- [Task prompt]
Among the entries below, find the lines with the word "this" and return them.

- [Material to process]
########################################
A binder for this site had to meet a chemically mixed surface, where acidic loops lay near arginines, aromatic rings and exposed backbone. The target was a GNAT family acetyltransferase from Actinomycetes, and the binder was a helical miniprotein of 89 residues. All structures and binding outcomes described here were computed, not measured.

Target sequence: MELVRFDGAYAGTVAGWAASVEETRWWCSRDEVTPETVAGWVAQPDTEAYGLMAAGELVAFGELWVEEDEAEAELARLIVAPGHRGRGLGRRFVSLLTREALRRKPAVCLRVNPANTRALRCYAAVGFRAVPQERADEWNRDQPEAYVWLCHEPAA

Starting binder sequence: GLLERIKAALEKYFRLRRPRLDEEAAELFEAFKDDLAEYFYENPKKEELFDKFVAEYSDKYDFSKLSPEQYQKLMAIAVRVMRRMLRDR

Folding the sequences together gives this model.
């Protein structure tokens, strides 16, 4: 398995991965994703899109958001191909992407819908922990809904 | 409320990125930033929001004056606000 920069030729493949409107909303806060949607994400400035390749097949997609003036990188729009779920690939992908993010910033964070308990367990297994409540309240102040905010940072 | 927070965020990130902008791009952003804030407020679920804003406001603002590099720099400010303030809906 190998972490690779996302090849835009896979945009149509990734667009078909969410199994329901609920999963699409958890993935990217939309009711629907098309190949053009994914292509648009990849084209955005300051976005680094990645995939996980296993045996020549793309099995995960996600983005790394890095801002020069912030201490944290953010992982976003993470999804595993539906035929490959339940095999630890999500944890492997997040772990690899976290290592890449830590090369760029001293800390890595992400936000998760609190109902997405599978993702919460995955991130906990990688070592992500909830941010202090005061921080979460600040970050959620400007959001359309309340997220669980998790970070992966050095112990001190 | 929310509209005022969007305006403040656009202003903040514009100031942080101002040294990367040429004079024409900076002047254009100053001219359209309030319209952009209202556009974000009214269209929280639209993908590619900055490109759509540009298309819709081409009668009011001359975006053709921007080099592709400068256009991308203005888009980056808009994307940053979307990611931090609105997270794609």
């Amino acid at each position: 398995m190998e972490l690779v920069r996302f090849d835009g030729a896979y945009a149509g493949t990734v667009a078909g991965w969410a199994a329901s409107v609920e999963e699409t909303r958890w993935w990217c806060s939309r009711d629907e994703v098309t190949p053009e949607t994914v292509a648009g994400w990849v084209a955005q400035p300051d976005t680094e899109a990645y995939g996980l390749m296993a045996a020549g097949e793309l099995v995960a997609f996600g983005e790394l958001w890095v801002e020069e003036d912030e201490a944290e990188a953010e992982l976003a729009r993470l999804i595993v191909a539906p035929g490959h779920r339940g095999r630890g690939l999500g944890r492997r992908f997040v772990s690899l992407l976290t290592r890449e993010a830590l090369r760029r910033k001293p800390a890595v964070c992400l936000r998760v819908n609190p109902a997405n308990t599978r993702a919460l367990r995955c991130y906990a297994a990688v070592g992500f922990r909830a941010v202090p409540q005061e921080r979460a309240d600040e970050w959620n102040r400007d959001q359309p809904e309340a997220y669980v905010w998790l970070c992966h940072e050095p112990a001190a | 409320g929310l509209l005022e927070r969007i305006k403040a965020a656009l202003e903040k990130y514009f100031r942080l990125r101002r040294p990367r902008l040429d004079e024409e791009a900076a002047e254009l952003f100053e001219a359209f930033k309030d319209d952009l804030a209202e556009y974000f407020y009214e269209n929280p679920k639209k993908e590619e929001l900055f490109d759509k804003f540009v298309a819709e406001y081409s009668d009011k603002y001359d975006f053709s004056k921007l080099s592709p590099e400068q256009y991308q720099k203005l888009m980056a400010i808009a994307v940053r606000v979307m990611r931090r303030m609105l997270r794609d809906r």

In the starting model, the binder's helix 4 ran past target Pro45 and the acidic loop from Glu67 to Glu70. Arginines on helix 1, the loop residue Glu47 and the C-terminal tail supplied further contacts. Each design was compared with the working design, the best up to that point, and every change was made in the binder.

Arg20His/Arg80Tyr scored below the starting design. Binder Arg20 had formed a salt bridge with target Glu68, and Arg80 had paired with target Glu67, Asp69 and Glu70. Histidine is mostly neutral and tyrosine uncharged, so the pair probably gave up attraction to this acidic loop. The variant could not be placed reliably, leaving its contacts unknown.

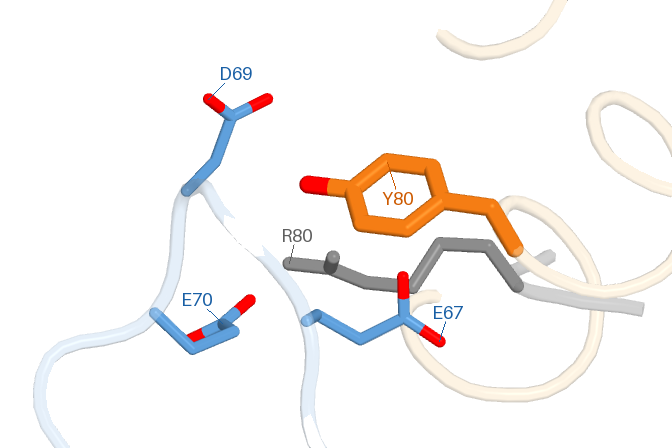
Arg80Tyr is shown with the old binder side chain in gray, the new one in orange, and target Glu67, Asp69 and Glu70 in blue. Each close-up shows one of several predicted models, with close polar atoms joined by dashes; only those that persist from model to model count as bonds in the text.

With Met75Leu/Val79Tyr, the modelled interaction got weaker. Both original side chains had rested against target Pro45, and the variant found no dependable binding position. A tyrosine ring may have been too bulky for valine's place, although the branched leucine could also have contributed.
########################################
- [Output below]
A binder for this site had to meet a chemically mixed surface, where acidic loops lay near arginines, aromatic rings and exposed backbone. The target was a GNAT family acetyltransferase from Actinomycetes, and the binder was a helical miniprotein of 89 residues. All structures and binding outcomes described here were computed, not measured.
Folding the sequences together gives this model.
Arg20His/Arg80Tyr scored below the starting design. Binder Arg20 had formed a salt bridge with target Glu68, and Arg80 had paired with target Glu67, Asp69 and Glu70. Histidine is mostly neutral and tyrosine uncharged, so the pair probably gave up attraction to this acidic loop. The variant could not be placed reliably, leaving its contacts unknown.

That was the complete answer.